(Extracted data entries)
────
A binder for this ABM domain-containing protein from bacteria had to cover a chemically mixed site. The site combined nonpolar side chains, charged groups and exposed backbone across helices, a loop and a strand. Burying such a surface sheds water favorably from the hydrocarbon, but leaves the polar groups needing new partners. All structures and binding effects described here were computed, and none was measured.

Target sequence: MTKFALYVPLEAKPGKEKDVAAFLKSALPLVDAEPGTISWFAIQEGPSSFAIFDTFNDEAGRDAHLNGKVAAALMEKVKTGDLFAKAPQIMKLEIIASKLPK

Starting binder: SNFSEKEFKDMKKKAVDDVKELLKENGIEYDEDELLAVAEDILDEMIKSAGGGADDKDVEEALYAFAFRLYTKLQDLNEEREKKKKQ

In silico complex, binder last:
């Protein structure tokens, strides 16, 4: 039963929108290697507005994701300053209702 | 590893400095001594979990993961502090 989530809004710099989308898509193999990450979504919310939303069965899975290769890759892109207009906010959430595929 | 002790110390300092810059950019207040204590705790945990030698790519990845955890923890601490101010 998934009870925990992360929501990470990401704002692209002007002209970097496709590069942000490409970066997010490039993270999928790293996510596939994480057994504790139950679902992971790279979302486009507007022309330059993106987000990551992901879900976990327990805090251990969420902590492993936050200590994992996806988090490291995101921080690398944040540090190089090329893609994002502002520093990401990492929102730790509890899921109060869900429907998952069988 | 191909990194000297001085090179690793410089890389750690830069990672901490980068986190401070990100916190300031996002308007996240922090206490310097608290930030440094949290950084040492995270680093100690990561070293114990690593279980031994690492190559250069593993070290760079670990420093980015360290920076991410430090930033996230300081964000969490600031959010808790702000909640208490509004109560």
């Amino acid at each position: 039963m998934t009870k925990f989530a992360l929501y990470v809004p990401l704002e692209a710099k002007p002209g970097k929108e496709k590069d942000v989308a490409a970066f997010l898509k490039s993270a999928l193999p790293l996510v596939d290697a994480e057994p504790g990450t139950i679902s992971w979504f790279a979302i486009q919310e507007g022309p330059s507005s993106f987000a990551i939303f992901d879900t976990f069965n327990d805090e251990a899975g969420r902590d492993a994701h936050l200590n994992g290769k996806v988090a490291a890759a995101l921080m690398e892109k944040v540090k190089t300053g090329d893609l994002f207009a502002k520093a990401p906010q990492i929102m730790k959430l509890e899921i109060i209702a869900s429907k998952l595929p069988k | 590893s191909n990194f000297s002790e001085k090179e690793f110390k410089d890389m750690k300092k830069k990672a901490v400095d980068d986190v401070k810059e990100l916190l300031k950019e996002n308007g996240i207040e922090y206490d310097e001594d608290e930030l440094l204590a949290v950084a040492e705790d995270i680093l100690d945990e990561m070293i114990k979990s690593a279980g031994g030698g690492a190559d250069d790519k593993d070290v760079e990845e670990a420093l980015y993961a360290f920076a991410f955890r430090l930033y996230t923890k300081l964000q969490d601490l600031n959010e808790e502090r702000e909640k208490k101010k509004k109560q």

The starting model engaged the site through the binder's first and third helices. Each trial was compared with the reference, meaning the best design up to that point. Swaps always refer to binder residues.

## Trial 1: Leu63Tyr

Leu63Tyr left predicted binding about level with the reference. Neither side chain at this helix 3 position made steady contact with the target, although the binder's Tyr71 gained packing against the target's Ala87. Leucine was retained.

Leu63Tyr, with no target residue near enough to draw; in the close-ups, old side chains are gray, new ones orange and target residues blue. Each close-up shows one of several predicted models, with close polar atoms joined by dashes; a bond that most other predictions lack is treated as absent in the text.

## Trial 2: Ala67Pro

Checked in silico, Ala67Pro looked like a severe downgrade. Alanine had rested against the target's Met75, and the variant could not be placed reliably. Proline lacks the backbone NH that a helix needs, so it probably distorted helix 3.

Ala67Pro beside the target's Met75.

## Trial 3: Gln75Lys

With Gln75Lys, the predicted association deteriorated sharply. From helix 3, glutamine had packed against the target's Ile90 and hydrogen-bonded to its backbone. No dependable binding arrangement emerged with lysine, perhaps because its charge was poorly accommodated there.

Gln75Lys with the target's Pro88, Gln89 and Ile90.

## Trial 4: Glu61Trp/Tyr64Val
────
- **The task**
Go through the records above and copy each one exactly.

- **Response for this exercise**
A binder for this ABM domain-containing protein from bacteria had to cover a chemically mixed site. The site combined nonpolar side chains, charged groups and exposed backbone across helices, a loop and a strand. Burying such a surface sheds water favorably from the hydrocarbon, but leaves the polar groups needing new partners. All structures and binding effects described here were computed, and none was measured.

Target sequence: MTKFALYVPLEAKPGKEKDVAAFLKSALPLVDAEPGTISWFAIQEGPSSFAIFDTFNDEAGRDAHLNGKVAAALMEKVKTGDLFAKAPQIMKLEIIASKLPK

Starting binder: SNFSEKEFKDMKKKAVDDVKELLKENGIEYDEDELLAVAEDILDEMIKSAGGGADDKDVEEALYAFAFRLYTKLQDLNEEREKKKKQ

In silico complex, binder last:
């Protein structure tokens, strides 16, 4: 039963929108290697507005994701300053209702 | 590893400095001594979990993961502090 989530809004710099989308898509193999990450979504919310939303069965899975290769890759892109207009906010959430595929 | 002790110390300092810059950019207040204590705790945990030698790519990845955890923890601490101010 998934009870925990992360929501990470990401704002692209002007002209970097496709590069942000490409970066997010490039993270999928790293996510596939994480057994504790139950679902992971790279979302486009507007022309330059993106987000990551992901879900976990327990805090251990969420902590492993936050200590994992996806988090490291995101921080690398944040540090190089090329893609994002502002520093990401990492929102730790509890899921109060869900429907998952069988 | 191909990194000297001085090179690793410089890389750690830069990672901490980068986190401070990100916190300031996002308007996240922090206490310097608290930030440094949290950084040492995270680093100690990561070293114990690593279980031994690492190559250069593993070290760079670990420093980015360290920076991410430090930033996230300081964000969490600031959010808790702000909640208490509004109560």
């Amino acid at each position: 039963m998934t009870k925990f989530a992360l929501y990470v809004p990401l704002e692209a710099k002007p002209g970097k929108e496709k590069d942000v989308a490409a970066f997010l898509k490039s993270a999928l193999p790293l996510v596939d290697a994480e057994p504790g990450t139950i679902s992971w979504f790279a979302i486009q919310e507007g022309p330059s507005s993106f987000a990551i939303f992901d879900t976990f069965n327990d805090e251990a899975g969420r902590d492993a994701h936050l200590n994992g290769k996806v988090a490291a890759a995101l921080m690398e892109k944040v540090k190089t300053g090329d893609l994002f207009a502002k520093a990401p906010q990492i929102m730790k959430l509890e899921i109060i209702a869900s429907k998952l595929p069988k | 590893s191909n990194f000297s002790e001085k090179e690793f110390k410089d890389m750690k300092k830069k990672a901490v400095d980068d986190v401070k810059e990100l916190l300031k950019e996002n308007g996240i207040e922090y206490d310097e001594d608290e930030l440094l204590a949290v950084a040492e705790d995270i680093l100690d945990e990561m070293i114990k979990s690593a279980g031994g030698g690492a190559d250069d790519k593993d070290v760079e990845e670990a420093l980015y993961a360290f920076a991410f955890r430090l930033y996230t923890k300081l964000q969490d601490l600031n959010e808790e502090r702000e909640k208490k101010k509004k109560q």

The starting model engaged the site through the binder's first and third helices. Each trial was compared with the reference, meaning the best design up to that point. Swaps always refer to binder residues.

## Trial 1: Leu63Tyr

Leu63Tyr left predicted binding about level with the reference. Neither side chain at this helix 3 position made steady contact with the target, although the binder's Tyr71 gained packing against the target's Ala87. Leucine was retained.

Leu63Tyr, with no target residue near enough to draw; in the close-ups, old side chains are gray, new ones orange and target residues blue. Each close-up shows one of several predicted models, with close polar atoms joined by dashes; a bond that most other predictions lack is treated as absent in the text.

## Trial 2: Ala67Pro

Checked in silico, Ala67Pro looked like a severe downgrade. Alanine had rested against the target's Met75, and the variant could not be placed reliably. Proline lacks the backbone NH that a helix needs, so it probably distorted helix 3.

Ala67Pro beside the target's Met75.

## Trial 3: Gln75Lys

With Gln75Lys, the predicted association deteriorated sharply. From helix 3, glutamine had packed against the target's Ile90 and hydrogen-bonded to its backbone. No dependable binding arrangement emerged with lysine, perhaps because its charge was poorly accommodated there.

Gln75Lys with the target's Pro88, Gln89 and Ile90.

## Trial 4: Glu61Trp/Tyr64Val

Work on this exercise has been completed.